If nodes in a scale-out architecture fail, a well-designed architecture can enable processing to continue across the rest of the cluster. Here, autosharding has a clear advantage; with manual sharding, replicating and moving data around during node failures -- that is, rebalancing data -- can be a significant challenge. As data sets become very large, rebalancing a manually sharded deployment carries a very high overhead, and an autosharding scheme becomes a must.
Querying large datasets
The contrast between manual and autosharding also emerges in querying large data sets. Think of the registration analogy again. With manual sharding, if you want to find all individuals at the conference with a last name beginning with "S," you would only have to go to a single check-in booth to determine those names.

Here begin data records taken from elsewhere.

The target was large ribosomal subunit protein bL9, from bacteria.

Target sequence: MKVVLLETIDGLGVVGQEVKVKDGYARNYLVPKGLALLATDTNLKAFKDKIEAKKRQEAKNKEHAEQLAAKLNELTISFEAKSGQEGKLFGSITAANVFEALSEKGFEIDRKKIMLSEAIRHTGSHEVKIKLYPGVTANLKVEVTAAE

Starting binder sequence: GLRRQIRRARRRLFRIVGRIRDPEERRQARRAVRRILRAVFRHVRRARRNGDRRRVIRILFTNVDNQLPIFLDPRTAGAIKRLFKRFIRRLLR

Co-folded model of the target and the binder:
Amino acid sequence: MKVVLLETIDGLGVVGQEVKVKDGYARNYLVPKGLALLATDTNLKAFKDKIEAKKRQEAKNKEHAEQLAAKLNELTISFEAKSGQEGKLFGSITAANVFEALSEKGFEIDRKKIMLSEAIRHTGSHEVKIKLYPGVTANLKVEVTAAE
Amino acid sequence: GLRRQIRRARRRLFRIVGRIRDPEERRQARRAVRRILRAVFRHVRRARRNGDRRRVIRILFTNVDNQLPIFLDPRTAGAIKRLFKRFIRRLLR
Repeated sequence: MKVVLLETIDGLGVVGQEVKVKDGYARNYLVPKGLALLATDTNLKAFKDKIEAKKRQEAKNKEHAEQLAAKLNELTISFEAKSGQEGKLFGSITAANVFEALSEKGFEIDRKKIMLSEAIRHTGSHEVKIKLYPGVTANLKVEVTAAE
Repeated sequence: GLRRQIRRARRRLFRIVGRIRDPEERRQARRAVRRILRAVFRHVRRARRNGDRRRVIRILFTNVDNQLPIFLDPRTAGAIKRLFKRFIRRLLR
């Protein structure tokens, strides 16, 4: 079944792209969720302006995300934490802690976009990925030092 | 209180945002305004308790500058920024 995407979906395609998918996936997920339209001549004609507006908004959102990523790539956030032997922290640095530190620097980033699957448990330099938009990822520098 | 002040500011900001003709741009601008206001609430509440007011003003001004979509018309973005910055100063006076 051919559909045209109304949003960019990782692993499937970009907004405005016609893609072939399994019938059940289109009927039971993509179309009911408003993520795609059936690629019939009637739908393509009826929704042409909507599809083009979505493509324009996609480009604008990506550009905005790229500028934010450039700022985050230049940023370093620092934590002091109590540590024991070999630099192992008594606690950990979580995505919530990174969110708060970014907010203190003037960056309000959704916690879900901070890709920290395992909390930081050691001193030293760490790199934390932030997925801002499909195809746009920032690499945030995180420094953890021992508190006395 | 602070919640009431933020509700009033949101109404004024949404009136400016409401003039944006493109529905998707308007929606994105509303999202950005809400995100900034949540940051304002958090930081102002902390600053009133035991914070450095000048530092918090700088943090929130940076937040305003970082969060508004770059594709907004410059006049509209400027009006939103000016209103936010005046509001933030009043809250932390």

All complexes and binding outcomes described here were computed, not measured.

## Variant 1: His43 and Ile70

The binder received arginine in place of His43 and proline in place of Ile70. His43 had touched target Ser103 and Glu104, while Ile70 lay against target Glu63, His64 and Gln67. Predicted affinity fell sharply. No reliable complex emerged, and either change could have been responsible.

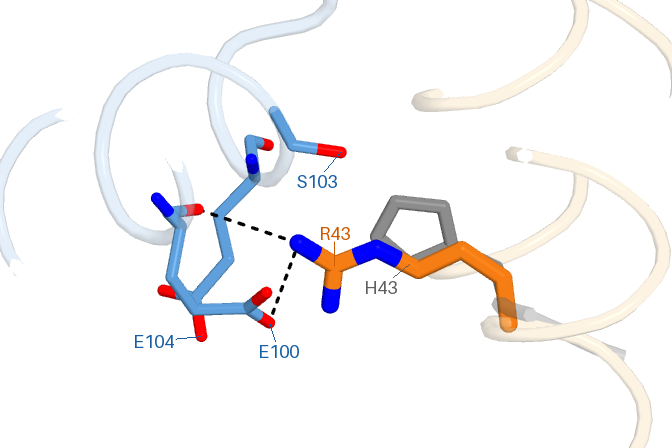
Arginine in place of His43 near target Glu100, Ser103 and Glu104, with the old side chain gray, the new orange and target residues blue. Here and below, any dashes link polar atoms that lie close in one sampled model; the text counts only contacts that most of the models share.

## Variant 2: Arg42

With autosharding, if you wanted to find the same information, you would have to go to each booth to determine who checked in with a last name beginning with "S" to pull the same data. Typically, map-reduce techniques are used to accomplish this.
Alternatively, the query might not be all last names beginning with "S," but rather all members of a certain group ("get all registrants from a specific organization"). This is where secondary indexing and querying on a distributed data set becomes a key challenge.
Key direct access patterns in a document database require accessing data through a single key and navigating to another document through a related key. For example, you might pull up a certain order with an order ID, then navigate to the customer or account data by using an account ID. Unlike with a relational database, it's unlikely that a given object will be scattered across multiple nodes requiring an expensive join in a sharded scale-out architecture just to re-create that single object.
However, there is a key need to access data through secondary indexes and to query data that is likely distributed across the cluster. Using a map-reduce technique is overkill since every node is required to participate in the query execution.
As an industry based on sharded scale-out architectures, we need to solve the access patterns that require related objects to be retrieved, plus support querying data through secondary indexing. While map-reduce techniques have been useful in building the first generation of solutions, interesting challenges arise in building the next generation of these innovations.
A large body of work has been accomplished in distributed algorithms that is relevant in moving toward distributed query processing and query optimizers for large scale-out architectures. The future of managing large data sets is likely to see significant innovations in indexing schemes and query optimization.
Despite such challenges, scale-out architectures are gaining more traction every day. Scaling up RDBMS-style becomes less and less practical as the volume of data increases. And when a scale-up architecture underlying a very large data set fails, it'll likely be one very large central point of failure.
The Internet is a classic example of ultrascale, shared-nothing clusters -- that is, very large distributed systems working in tandem. In many ways, database systems must learn and adapt from this example and build out ultrascale, distributed database systems on similar principles.